Given data.
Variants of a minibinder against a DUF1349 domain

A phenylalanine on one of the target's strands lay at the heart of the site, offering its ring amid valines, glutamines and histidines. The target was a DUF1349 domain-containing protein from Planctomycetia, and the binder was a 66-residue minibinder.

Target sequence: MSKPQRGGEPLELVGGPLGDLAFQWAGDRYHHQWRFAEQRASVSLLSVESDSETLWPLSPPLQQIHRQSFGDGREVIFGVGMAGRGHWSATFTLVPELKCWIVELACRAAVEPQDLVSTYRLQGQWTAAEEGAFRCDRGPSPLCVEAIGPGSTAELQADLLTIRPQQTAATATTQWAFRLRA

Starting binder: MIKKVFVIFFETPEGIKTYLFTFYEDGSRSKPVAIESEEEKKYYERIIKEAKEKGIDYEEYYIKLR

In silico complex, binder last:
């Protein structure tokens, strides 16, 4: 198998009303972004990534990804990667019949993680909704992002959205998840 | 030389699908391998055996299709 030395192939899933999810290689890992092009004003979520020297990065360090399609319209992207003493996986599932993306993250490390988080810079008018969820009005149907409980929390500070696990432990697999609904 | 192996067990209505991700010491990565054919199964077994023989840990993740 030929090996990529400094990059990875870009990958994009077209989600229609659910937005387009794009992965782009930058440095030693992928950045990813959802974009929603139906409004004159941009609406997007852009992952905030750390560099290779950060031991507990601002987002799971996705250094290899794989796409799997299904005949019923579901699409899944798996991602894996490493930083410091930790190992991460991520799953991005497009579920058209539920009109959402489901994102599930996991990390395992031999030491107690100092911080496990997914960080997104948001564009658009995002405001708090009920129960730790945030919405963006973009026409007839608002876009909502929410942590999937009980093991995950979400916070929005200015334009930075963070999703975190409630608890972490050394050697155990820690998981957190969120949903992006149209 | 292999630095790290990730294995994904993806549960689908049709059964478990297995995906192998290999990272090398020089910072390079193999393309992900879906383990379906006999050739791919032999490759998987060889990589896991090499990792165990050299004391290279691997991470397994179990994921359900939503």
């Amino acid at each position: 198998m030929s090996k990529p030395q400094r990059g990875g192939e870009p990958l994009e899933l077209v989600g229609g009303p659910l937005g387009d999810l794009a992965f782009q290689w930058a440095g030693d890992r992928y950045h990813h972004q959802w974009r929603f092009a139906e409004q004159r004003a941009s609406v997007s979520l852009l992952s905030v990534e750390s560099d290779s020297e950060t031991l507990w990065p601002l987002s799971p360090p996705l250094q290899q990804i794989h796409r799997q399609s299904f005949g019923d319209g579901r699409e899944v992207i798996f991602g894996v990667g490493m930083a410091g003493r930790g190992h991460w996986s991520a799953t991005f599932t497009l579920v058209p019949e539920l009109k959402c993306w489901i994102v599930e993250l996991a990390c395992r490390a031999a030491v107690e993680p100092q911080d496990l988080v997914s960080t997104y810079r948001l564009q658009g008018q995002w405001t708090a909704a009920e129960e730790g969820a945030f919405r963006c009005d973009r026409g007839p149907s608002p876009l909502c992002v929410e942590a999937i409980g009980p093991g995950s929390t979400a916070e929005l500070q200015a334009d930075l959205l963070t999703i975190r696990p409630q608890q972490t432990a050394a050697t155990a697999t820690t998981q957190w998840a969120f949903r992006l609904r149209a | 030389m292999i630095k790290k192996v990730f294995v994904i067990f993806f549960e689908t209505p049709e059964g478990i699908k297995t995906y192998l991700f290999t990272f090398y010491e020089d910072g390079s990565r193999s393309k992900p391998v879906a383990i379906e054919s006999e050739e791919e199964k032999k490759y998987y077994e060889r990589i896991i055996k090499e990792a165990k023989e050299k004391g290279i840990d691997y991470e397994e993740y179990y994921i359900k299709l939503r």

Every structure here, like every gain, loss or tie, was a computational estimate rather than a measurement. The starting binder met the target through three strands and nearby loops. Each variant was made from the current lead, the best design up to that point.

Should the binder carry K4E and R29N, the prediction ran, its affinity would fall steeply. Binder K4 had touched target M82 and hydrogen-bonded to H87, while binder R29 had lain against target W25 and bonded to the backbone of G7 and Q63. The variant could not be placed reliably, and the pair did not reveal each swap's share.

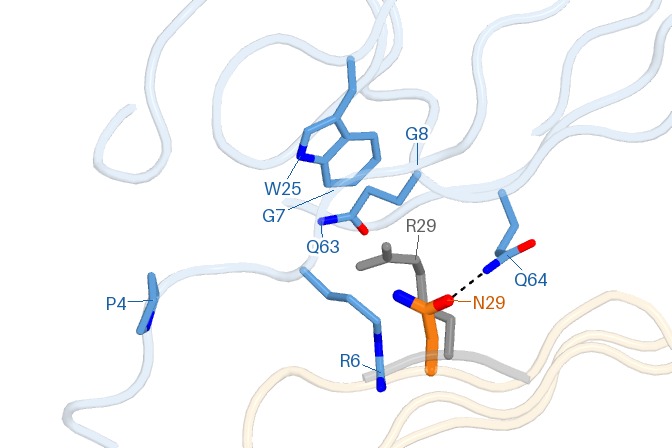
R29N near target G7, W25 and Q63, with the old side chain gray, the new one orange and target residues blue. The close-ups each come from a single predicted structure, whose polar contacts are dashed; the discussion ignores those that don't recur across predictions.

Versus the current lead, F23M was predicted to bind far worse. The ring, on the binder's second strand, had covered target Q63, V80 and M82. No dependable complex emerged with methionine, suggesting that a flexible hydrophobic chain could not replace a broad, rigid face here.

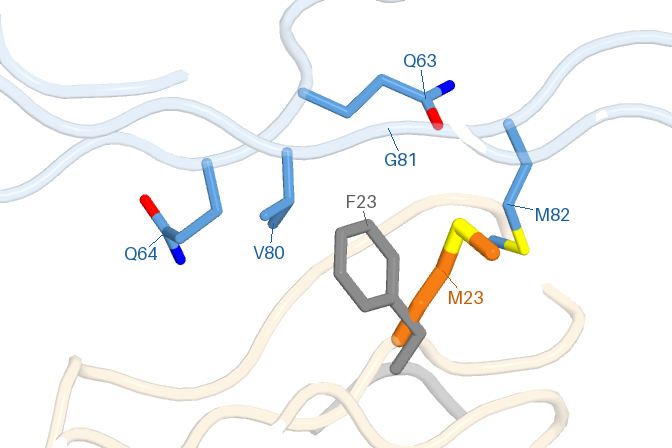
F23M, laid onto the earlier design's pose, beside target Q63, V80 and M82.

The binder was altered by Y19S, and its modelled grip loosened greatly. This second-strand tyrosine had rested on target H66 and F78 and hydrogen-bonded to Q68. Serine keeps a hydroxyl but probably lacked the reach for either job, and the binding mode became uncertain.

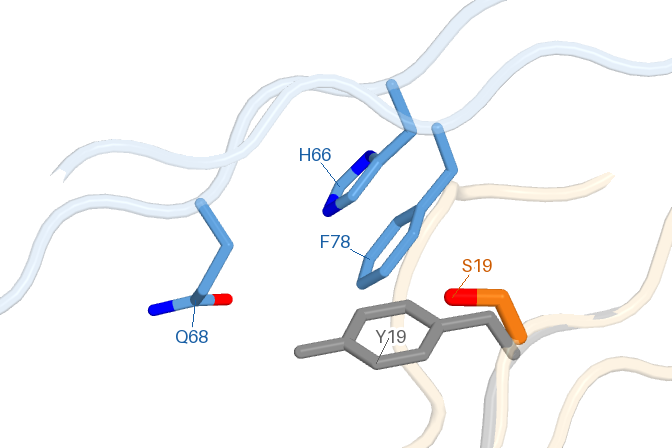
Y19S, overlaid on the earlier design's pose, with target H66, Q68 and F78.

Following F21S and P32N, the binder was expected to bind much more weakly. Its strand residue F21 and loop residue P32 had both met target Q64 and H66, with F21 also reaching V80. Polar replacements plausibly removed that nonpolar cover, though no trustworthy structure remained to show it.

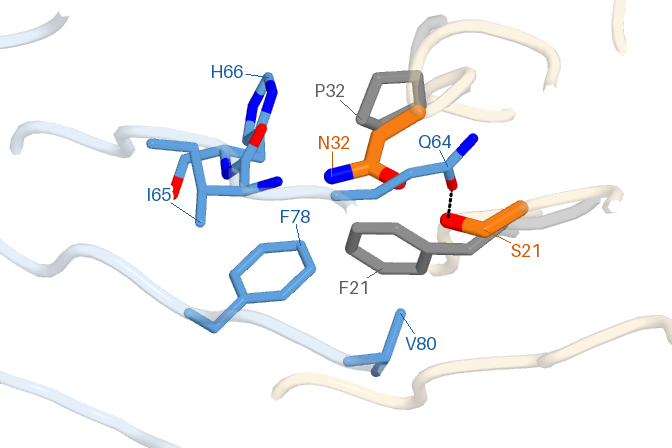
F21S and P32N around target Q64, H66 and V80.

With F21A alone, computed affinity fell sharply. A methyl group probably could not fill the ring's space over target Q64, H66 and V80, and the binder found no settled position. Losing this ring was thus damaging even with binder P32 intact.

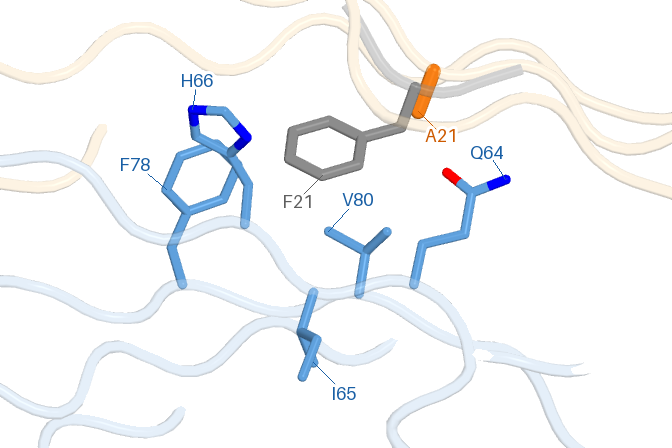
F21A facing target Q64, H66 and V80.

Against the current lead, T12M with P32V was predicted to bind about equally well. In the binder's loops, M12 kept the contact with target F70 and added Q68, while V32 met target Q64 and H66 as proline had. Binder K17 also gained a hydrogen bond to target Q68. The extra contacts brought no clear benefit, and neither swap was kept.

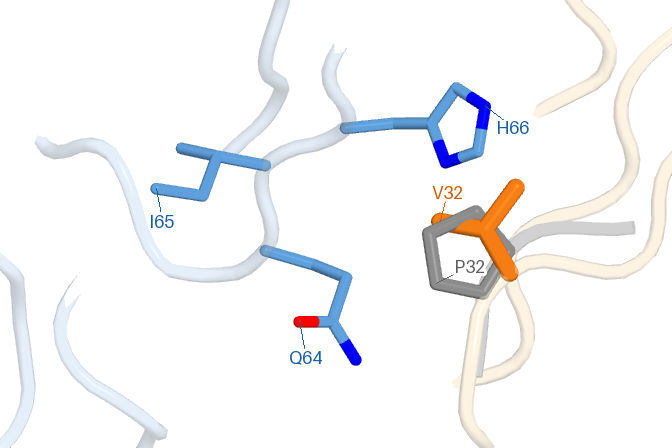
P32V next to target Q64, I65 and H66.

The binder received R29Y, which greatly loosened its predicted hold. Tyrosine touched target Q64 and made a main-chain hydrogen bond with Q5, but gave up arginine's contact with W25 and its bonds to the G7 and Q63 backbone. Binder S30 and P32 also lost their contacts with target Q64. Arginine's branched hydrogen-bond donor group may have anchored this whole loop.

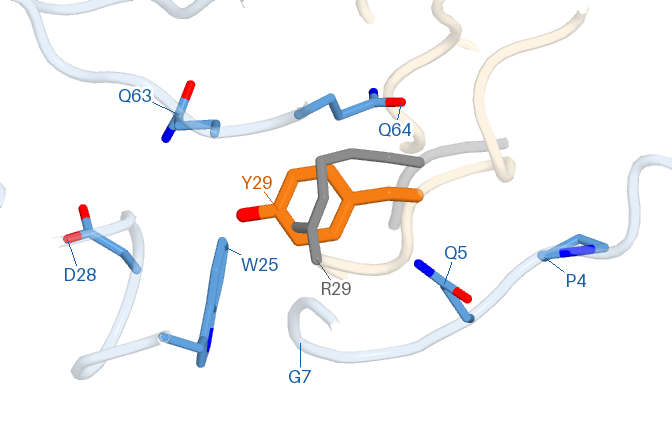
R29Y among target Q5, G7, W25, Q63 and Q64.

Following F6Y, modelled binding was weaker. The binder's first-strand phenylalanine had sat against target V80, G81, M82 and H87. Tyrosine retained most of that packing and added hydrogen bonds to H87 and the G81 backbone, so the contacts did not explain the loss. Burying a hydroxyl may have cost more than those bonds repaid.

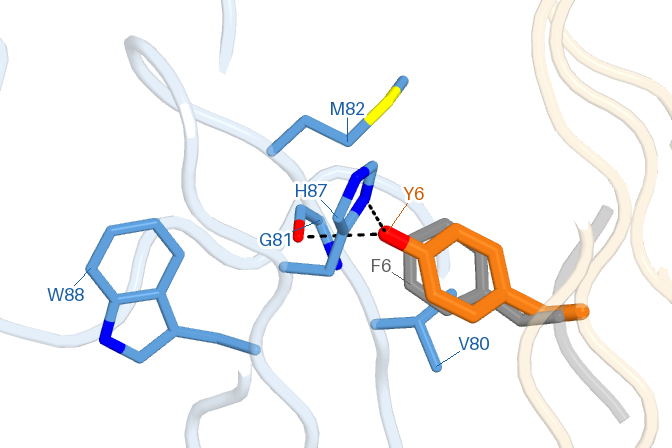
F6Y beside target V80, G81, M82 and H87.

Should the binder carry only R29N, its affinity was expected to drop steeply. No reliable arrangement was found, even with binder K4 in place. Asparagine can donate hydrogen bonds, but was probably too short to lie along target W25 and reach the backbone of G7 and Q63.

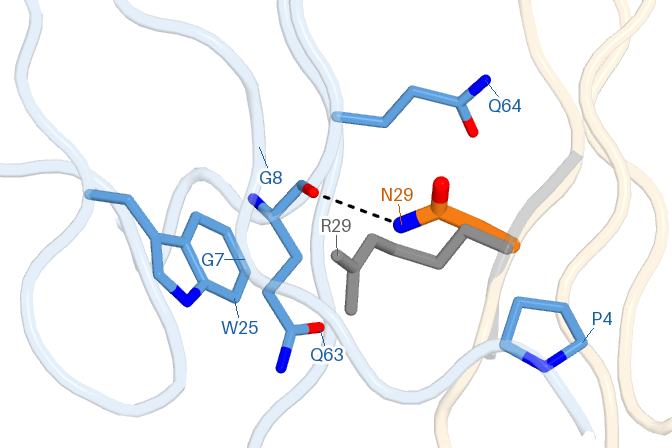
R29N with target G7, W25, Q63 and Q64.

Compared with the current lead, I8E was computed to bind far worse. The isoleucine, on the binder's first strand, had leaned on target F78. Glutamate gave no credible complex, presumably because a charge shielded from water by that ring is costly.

Required work. Transcribe the records verbatim and omit the images.

Solution below.
Variants of a minibinder against a DUF1349 domain

A phenylalanine on one of the target's strands lay at the heart of the site, offering its ring amid valines, glutamines and histidines. The target was a DUF1349 domain-containing protein from Planctomycetia, and the binder was a 66-residue minibinder.

Target sequence: MSKPQRGGEPLELVGGPLGDLAFQWAGDRYHHQWRFAEQRASVSLLSVESDSETLWPLSPPLQQIHRQSFGDGREVIFGVGMAGRGHWSATFTLVPELKCWIVELACRAAVEPQDLVSTYRLQGQWTAAEEGAFRCDRGPSPLCVEAIGPGSTAELQADLLTIRPQQTAATATTQWAFRLRA

Starting binder: MIKKVFVIFFETPEGIKTYLFTFYEDGSRSKPVAIESEEEKKYYERIIKEAKEKGIDYEEYYIKLR

In silico complex, binder last:
């Protein structure tokens, strides 16, 4: 198998009303972004990534990804990667019949993680909704992002959205998840 | 030389699908391998055996299709 030395192939899933999810290689890992092009004003979520020297990065360090399609319209992207003493996986599932993306993250490390988080810079008018969820009005149907409980929390500070696990432990697999609904 | 192996067990209505991700010491990565054919199964077994023989840990993740 030929090996990529400094990059990875870009990958994009077209989600229609659910937005387009794009992965782009930058440095030693992928950045990813959802974009929603139906409004004159941009609406997007852009992952905030750390560099290779950060031991507990601002987002799971996705250094290899794989796409799997299904005949019923579901699409899944798996991602894996490493930083410091930790190992991460991520799953991005497009579920058209539920009109959402489901994102599930996991990390395992031999030491107690100092911080496990997914960080997104948001564009658009995002405001708090009920129960730790945030919405963006973009026409007839608002876009909502929410942590999937009980093991995950979400916070929005200015334009930075963070999703975190409630608890972490050394050697155990820690998981957190969120949903992006149209 | 292999630095790290990730294995994904993806549960689908049709059964478990297995995906192998290999990272090398020089910072390079193999393309992900879906383990379906006999050739791919032999490759998987060889990589896991090499990792165990050299004391290279691997991470397994179990994921359900939503």
């Amino acid at each position: 198998m030929s090996k990529p030395q400094r990059g990875g192939e870009p990958l994009e899933l077209v989600g229609g009303p659910l937005g387009d999810l794009a992965f782009q290689w930058a440095g030693d890992r992928y950045h990813h972004q959802w974009r929603f092009a139906e409004q004159r004003a941009s609406v997007s979520l852009l992952s905030v990534e750390s560099d290779s020297e950060t031991l507990w990065p601002l987002s799971p360090p996705l250094q290899q990804i794989h796409r799997q399609s299904f005949g019923d319209g579901r699409e899944v992207i798996f991602g894996v990667g490493m930083a410091g003493r930790g190992h991460w996986s991520a799953t991005f599932t497009l579920v058209p019949e539920l009109k959402c993306w489901i994102v599930e993250l996991a990390c395992r490390a031999a030491v107690e993680p100092q911080d496990l988080v997914s960080t997104y810079r948001l564009q658009g008018q995002w405001t708090a909704a009920e129960e730790g969820a945030f919405r963006c009005d973009r026409g007839p149907s608002p876009l909502c992002v929410e942590a999937i409980g009980p093991g995950s929390t979400a916070e929005l500070q200015a334009d930075l959205l963070t999703i975190r696990p409630q608890q972490t432990a050394a050697t155990a697999t820690t998981q957190w998840a969120f949903r992006l609904r149209a | 030389m292999i630095k790290k192996v990730f294995v994904i067990f993806f549960e689908t209505p049709e059964g478990i699908k297995t995906y192998l991700f290999t990272f090398y010491e020089d910072g390079s990565r193999s393309k992900p391998v879906a383990i379906e054919s006999e050739e791919e199964k032999k490759y998987y077994e060889r990589i896991i055996k090499e990792a165990k023989e050299k004391g290279i840990d691997y991470e397994e993740y179990y994921i359900k299709l939503r």

Every structure here, like every gain, loss or tie, was a computational estimate rather than a measurement. The starting binder met the target through three strands and nearby loops. Each variant was made from the current lead, the best design up to that point.

Should the binder carry K4E and R29N, the prediction ran, its affinity would fall steeply. Binder K4 had touched target M82 and hydrogen-bonded to H87, while binder R29 had lain against target W25 and bonded to the backbone of G7 and Q63. The variant could not be placed reliably, and the pair did not reveal each swap's share.

R29N near target G7, W25 and Q63, with the old side chain gray, the new one orange and target residues blue. The close-ups each come from a single predicted structure, whose polar contacts are dashed; the discussion ignores those that don't recur across predictions.

Versus the current lead, F23M was predicted to bind far worse. The ring, on the binder's second strand, had covered target Q63, V80 and M82. No dependable complex emerged with methionine, suggesting that a flexible hydrophobic chain could not replace a broad, rigid face here.

F23M, laid onto the earlier design's pose, beside target Q63, V80 and M82.

The binder was altered by Y19S, and its modelled grip loosened greatly. This second-strand tyrosine had rested on target H66 and F78 and hydrogen-bonded to Q68. Serine keeps a hydroxyl but probably lacked the reach for either job, and the binding mode became uncertain.

Y19S, overlaid on the earlier design's pose, with target H66, Q68 and F78.

Following F21S and P32N, the binder was expected to bind much more weakly. Its strand residue F21 and loop residue P32 had both met target Q64 and H66, with F21 also reaching V80. Polar replacements plausibly removed that nonpolar cover, though no trustworthy structure remained to show it.

F21S and P32N around target Q64, H66 and V80.

With F21A alone, computed affinity fell sharply. A methyl group probably could not fill the ring's space over target Q64, H66 and V80, and the binder found no settled position. Losing this ring was thus damaging even with binder P32 intact.

F21A facing target Q64, H66 and V80.

Against the current lead, T12M with P32V was predicted to bind about equally well. In the binder's loops, M12 kept the contact with target F70 and added Q68, while V32 met target Q64 and H66 as proline had. Binder K17 also gained a hydrogen bond to target Q68. The extra contacts brought no clear benefit, and neither swap was kept.

P32V next to target Q64, I65 and H66.

The binder received R29Y, which greatly loosened its predicted hold. Tyrosine touched target Q64 and made a main-chain hydrogen bond with Q5, but gave up arginine's contact with W25 and its bonds to the G7 and Q63 backbone. Binder S30 and P32 also lost their contacts with target Q64. Arginine's branched hydrogen-bond donor group may have anchored this whole loop.

R29Y among target Q5, G7, W25, Q63 and Q64.

Following F6Y, modelled binding was weaker. The binder's first-strand phenylalanine had sat against target V80, G81, M82 and H87. Tyrosine retained most of that packing and added hydrogen bonds to H87 and the G81 backbone, so the contacts did not explain the loss. Burying a hydroxyl may have cost more than those bonds repaid.

F6Y beside target V80, G81, M82 and H87.

Should the binder carry only R29N, its affinity was expected to drop steeply. No reliable arrangement was found, even with binder K4 in place. Asparagine can donate hydrogen bonds, but was probably too short to lie along target W25 and reach the backbone of G7 and Q63.

R29N with target G7, W25, Q63 and Q64.

Compared with the current lead, I8E was computed to bind far worse. The isoleucine, on the binder's first strand, had leaned on target F78. Glutamate gave no credible complex, presumably because a charge shielded from water by that ring is costly.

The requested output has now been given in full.